> [ASSIGNED TASK]: In the entries below, the lines from the one with "VL methionine 101" through the one with "The surface this" are to be copied exactly; both ends count.

> [TASK INPUT]:
***

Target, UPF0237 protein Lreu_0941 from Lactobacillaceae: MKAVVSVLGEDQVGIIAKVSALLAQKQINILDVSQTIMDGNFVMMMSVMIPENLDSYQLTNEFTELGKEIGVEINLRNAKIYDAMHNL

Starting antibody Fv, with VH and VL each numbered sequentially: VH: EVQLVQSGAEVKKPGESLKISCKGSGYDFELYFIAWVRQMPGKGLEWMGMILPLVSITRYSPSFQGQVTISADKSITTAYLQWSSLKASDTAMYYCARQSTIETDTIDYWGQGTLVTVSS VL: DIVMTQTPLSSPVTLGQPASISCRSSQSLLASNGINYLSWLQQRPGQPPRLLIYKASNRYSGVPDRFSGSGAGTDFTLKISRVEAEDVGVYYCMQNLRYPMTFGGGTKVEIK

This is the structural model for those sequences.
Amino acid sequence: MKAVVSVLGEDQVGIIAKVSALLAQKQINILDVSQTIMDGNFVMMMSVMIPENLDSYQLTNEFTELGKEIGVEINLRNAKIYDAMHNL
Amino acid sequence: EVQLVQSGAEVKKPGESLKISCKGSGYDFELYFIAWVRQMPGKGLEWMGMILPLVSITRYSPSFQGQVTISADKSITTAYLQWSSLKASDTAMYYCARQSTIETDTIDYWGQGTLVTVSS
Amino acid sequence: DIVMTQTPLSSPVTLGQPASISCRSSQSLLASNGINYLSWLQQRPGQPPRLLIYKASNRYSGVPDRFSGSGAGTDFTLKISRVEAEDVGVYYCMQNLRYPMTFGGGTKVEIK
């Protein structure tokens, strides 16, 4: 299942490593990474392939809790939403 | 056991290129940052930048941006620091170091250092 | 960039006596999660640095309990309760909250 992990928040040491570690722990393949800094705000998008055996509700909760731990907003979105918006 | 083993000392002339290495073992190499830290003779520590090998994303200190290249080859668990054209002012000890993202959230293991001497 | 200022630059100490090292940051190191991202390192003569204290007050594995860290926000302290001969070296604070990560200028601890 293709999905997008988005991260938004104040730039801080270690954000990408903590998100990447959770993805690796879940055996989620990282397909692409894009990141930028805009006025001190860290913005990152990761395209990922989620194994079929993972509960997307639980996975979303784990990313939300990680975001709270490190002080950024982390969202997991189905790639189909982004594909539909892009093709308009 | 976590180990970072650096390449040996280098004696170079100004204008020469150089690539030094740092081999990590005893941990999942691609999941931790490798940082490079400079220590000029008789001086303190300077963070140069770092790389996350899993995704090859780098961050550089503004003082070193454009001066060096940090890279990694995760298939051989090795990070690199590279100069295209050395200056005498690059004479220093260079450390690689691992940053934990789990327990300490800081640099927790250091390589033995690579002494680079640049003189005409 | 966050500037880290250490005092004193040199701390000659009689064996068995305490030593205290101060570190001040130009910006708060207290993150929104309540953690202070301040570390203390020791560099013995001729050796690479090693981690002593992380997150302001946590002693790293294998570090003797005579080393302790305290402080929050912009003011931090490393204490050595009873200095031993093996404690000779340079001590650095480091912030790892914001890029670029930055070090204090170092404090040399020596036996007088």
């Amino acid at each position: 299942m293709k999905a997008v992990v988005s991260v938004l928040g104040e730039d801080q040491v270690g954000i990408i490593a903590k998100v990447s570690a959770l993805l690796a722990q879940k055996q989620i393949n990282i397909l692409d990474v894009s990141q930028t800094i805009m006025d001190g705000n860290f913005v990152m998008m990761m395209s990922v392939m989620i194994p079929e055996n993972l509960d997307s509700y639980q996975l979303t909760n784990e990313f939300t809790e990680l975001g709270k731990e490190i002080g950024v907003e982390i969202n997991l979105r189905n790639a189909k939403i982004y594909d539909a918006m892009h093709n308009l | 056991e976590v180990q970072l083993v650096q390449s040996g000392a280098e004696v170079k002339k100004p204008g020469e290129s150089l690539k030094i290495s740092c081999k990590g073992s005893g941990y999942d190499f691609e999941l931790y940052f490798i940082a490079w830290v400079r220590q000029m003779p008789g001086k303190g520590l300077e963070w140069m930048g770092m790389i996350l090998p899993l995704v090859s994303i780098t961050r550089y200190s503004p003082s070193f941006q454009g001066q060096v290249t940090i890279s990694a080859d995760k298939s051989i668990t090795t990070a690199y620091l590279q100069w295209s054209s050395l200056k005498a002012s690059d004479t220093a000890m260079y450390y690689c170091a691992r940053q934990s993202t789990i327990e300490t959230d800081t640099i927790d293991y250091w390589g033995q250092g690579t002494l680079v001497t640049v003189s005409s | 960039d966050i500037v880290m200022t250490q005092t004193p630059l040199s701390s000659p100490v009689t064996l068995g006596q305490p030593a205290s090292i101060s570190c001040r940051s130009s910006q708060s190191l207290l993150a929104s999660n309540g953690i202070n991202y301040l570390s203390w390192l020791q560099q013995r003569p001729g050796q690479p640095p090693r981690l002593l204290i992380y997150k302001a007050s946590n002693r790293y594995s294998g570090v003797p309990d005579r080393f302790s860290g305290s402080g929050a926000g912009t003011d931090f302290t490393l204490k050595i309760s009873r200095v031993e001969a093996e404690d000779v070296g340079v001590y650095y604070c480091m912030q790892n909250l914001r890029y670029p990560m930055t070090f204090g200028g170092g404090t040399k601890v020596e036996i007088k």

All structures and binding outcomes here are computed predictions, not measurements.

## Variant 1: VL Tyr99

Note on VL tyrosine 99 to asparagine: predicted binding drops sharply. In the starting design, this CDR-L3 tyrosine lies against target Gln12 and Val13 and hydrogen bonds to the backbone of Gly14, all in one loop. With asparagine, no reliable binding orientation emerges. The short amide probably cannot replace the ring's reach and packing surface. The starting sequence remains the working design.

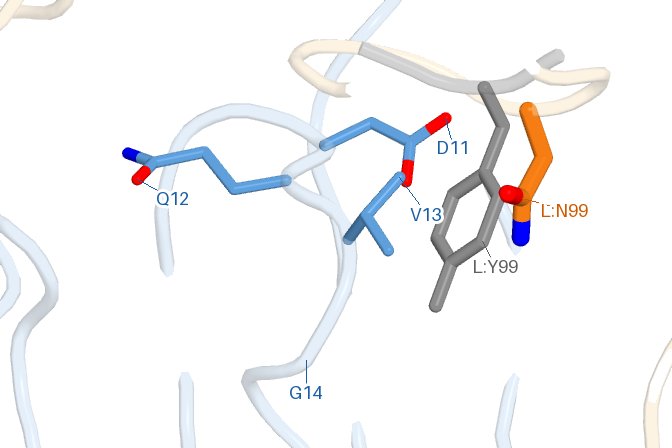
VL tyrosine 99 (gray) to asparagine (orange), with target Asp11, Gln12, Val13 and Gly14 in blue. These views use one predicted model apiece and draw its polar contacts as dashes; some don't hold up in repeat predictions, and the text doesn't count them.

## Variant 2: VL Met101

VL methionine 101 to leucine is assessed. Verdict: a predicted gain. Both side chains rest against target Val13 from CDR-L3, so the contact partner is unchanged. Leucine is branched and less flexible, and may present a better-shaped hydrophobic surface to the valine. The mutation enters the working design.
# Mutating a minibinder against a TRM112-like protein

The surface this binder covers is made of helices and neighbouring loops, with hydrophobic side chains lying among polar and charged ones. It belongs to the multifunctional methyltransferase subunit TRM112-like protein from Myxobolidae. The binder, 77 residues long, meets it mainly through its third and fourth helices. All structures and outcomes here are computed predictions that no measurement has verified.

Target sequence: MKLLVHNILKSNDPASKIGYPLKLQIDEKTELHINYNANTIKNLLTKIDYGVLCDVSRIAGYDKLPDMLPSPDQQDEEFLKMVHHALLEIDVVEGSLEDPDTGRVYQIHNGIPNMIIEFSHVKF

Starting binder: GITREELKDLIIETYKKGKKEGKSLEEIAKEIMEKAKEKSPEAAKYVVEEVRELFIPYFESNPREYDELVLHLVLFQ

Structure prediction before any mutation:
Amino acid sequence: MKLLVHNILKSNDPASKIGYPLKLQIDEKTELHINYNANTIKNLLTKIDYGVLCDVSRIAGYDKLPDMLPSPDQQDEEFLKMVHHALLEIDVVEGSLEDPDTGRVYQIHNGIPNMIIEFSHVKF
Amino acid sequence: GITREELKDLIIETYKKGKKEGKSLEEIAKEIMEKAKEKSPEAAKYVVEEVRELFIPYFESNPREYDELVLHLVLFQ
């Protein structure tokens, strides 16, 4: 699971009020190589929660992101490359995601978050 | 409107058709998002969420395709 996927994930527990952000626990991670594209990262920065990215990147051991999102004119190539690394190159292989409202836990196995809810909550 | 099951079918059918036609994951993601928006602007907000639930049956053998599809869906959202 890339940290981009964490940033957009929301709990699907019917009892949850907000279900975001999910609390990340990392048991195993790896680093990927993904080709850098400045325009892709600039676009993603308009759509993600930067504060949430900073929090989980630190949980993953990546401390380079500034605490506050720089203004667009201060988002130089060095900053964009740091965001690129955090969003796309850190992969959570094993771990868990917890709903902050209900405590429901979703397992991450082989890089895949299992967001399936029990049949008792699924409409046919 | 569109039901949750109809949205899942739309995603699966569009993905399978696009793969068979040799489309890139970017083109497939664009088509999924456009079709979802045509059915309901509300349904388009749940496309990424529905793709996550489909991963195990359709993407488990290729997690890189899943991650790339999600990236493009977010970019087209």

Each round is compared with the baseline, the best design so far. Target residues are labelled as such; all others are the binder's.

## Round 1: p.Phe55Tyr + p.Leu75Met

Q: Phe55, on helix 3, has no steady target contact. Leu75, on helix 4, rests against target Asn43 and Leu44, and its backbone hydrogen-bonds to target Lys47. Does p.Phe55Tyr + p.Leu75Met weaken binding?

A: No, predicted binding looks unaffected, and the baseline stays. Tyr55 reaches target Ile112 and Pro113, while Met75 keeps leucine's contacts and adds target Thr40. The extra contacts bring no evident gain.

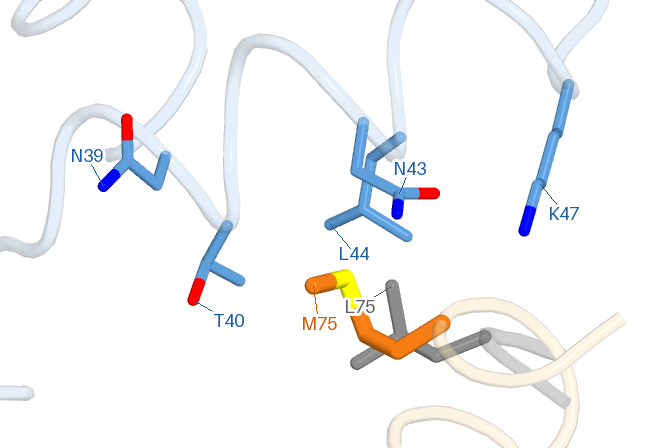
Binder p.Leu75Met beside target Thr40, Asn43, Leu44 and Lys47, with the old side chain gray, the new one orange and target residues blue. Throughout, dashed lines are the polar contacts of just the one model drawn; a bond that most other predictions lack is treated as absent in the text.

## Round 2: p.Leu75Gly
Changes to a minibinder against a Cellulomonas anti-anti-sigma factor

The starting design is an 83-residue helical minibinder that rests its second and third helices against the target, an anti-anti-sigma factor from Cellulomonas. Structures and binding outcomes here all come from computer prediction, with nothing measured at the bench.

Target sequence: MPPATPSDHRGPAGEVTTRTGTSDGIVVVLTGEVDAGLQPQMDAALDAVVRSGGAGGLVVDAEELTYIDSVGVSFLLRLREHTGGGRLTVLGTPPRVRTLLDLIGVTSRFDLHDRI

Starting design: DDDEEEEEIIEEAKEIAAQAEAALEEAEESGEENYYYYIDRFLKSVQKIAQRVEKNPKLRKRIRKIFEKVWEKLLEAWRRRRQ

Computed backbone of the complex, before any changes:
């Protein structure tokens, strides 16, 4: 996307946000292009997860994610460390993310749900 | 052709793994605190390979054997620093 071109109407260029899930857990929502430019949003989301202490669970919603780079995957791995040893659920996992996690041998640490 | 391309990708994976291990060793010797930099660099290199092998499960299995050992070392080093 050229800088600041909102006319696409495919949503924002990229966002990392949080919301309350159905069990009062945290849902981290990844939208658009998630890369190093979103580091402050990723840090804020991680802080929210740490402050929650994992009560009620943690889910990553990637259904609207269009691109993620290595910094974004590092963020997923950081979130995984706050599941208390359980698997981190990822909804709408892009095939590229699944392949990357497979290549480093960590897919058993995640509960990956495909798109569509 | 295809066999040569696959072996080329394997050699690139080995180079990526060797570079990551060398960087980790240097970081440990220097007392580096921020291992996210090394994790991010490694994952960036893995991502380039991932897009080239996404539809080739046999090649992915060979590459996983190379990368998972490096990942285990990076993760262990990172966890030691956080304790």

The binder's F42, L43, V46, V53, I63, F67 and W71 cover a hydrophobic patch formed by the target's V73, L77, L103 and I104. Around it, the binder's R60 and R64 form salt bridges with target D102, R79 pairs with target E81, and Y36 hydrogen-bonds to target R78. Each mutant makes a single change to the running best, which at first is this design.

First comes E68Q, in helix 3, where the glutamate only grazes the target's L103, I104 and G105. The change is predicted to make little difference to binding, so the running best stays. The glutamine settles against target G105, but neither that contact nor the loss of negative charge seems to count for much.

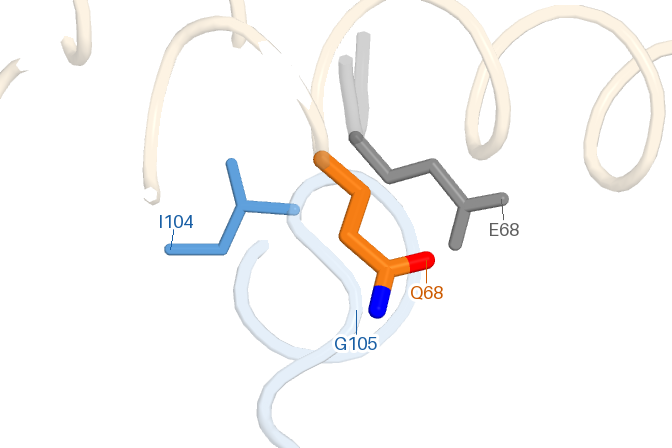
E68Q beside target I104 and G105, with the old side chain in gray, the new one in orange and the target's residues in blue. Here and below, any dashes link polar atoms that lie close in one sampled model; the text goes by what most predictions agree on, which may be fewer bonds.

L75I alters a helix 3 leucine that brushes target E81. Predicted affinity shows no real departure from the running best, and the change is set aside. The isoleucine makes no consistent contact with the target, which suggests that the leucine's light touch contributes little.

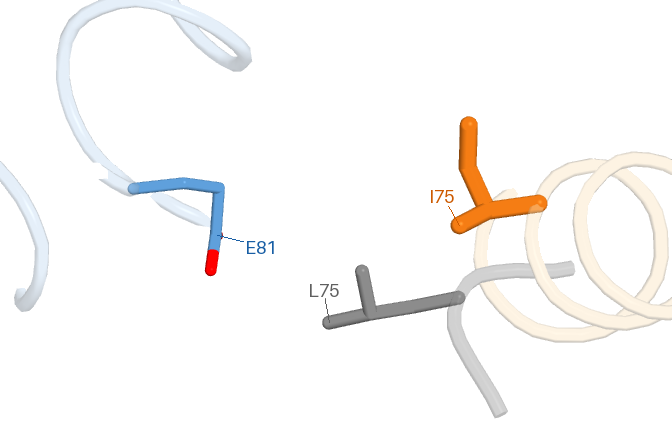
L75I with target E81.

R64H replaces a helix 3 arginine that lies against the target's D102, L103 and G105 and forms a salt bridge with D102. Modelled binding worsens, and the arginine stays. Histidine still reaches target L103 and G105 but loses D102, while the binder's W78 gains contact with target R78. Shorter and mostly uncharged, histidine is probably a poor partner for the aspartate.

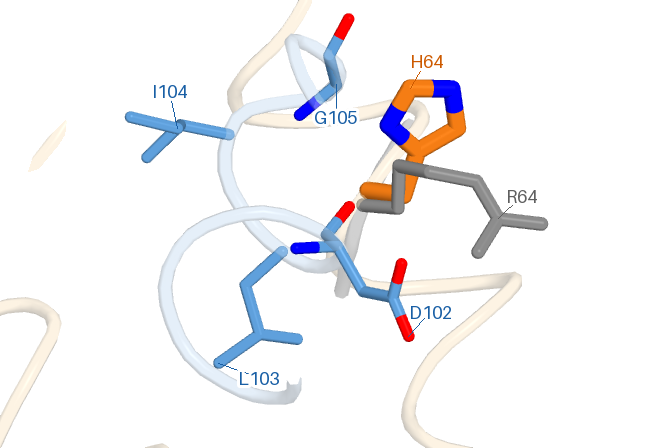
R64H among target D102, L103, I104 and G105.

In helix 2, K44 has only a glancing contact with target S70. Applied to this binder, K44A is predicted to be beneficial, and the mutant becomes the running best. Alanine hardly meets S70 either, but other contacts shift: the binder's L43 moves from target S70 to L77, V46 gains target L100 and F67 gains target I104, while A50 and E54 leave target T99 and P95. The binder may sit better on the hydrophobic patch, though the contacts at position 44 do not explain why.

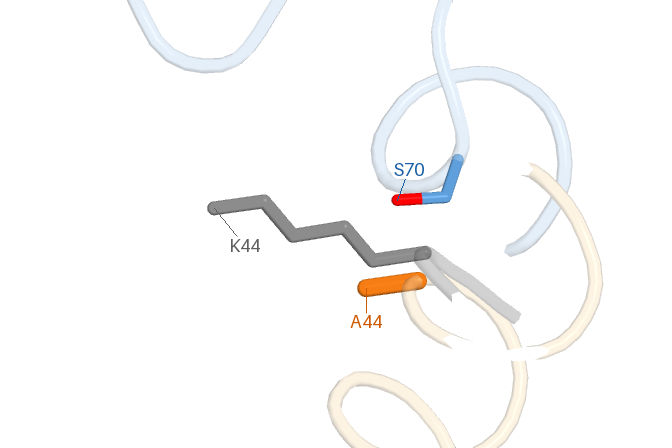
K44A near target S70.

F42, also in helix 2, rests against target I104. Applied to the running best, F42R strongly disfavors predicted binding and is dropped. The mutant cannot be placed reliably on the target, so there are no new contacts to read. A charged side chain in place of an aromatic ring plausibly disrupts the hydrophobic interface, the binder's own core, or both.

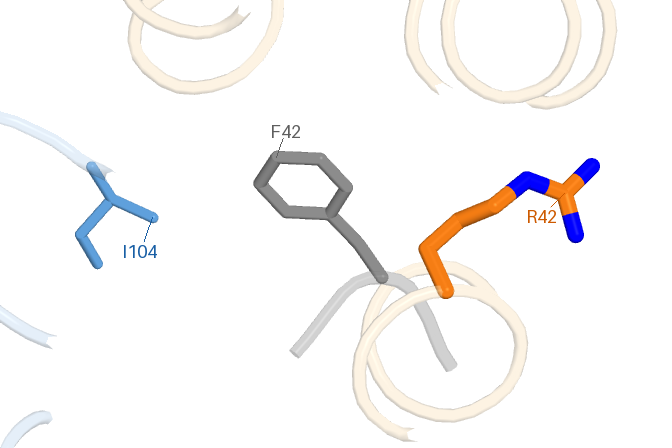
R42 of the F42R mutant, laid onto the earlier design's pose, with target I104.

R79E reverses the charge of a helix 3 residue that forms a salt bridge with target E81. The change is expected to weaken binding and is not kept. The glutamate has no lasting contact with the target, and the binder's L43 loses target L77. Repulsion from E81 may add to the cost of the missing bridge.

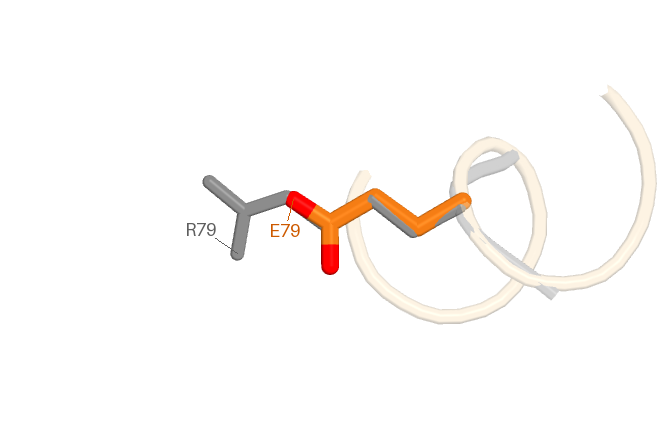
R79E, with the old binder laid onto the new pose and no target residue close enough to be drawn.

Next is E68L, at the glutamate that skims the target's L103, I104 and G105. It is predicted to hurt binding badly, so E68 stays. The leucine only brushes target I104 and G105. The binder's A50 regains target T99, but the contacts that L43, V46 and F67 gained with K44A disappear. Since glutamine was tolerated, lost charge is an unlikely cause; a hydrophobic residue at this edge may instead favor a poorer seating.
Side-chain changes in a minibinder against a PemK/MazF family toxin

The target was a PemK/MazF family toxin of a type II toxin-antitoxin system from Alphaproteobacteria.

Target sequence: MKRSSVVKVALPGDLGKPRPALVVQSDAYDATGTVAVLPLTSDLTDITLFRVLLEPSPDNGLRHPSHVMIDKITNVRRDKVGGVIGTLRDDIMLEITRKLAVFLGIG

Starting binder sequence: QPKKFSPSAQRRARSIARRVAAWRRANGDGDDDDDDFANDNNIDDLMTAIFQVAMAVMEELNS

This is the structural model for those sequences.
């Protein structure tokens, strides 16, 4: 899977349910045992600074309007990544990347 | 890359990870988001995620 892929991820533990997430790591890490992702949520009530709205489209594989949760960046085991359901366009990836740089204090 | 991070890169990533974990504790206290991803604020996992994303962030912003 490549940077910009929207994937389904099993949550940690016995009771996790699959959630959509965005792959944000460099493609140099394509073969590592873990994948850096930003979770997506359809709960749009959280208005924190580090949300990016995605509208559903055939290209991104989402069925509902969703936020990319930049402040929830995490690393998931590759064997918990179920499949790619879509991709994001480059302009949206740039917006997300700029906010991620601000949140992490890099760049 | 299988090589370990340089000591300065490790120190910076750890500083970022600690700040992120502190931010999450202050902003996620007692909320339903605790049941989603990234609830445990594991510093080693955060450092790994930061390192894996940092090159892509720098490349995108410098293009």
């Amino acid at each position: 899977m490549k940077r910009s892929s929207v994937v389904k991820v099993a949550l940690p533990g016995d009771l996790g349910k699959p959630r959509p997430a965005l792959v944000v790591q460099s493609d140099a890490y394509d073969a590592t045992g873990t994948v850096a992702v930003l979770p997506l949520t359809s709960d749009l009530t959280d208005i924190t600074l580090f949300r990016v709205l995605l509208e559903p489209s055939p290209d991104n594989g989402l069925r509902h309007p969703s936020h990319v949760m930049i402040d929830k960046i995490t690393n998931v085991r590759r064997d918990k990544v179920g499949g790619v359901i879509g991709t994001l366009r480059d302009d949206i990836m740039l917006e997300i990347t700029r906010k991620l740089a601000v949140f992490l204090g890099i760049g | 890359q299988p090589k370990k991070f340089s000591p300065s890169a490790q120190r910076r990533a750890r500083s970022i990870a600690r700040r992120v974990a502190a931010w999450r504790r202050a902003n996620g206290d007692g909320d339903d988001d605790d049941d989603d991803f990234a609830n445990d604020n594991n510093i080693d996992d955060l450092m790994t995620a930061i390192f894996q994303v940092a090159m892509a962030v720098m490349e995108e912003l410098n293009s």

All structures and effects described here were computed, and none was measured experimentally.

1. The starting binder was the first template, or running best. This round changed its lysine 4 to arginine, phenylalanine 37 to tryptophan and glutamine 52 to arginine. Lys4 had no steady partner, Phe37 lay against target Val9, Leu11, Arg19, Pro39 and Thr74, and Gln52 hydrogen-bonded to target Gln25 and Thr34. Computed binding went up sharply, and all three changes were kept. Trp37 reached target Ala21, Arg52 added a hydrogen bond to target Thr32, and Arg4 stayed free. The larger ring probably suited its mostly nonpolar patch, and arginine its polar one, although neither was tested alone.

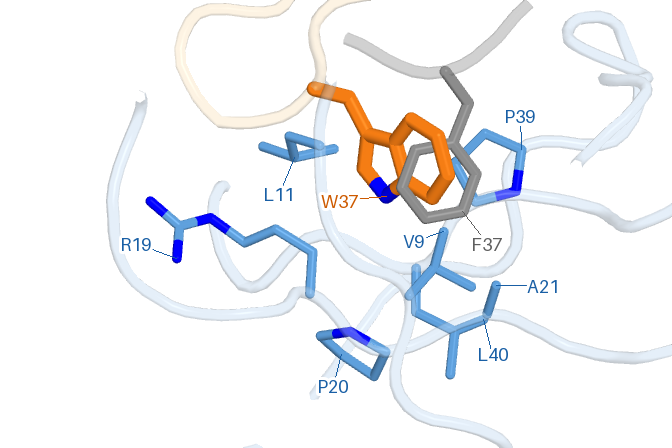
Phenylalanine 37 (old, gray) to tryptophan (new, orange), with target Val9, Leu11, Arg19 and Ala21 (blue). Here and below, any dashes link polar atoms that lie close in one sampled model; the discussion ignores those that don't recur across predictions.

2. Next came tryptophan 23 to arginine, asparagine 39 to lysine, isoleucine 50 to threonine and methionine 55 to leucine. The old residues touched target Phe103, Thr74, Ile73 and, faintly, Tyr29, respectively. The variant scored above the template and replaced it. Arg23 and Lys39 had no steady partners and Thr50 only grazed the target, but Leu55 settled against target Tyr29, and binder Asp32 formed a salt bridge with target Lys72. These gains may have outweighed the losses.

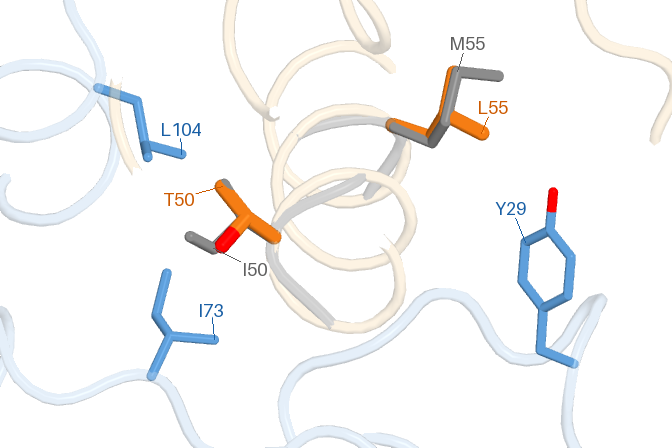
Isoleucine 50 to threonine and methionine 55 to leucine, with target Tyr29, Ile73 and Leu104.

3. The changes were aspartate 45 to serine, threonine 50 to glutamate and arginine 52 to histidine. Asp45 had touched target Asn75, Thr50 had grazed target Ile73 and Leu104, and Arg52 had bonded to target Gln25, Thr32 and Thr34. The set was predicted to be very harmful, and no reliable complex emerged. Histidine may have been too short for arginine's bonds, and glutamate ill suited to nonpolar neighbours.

***

> [TASK ANSWER]:
VL methionine 101 to leucine is assessed. Verdict: a predicted gain. Both side chains rest against target Val13 from CDR-L3, so the contact partner is unchanged. Leucine is branched and less flexible, and may present a better-shaped hydrophobic surface to the valine. The mutation enters the working design.
# Mutating a minibinder against a TRM112-like protein

The surface this binder covers is made of helices and neighbouring loops, with hydrophobic side chains lying among polar and charged ones. It belongs to the multifunctional methyltransferase subunit TRM112-like protein from Myxobolidae. The binder, 77 residues long, meets it mainly through its third and fourth helices. All structures and outcomes here are computed predictions that no measurement has verified.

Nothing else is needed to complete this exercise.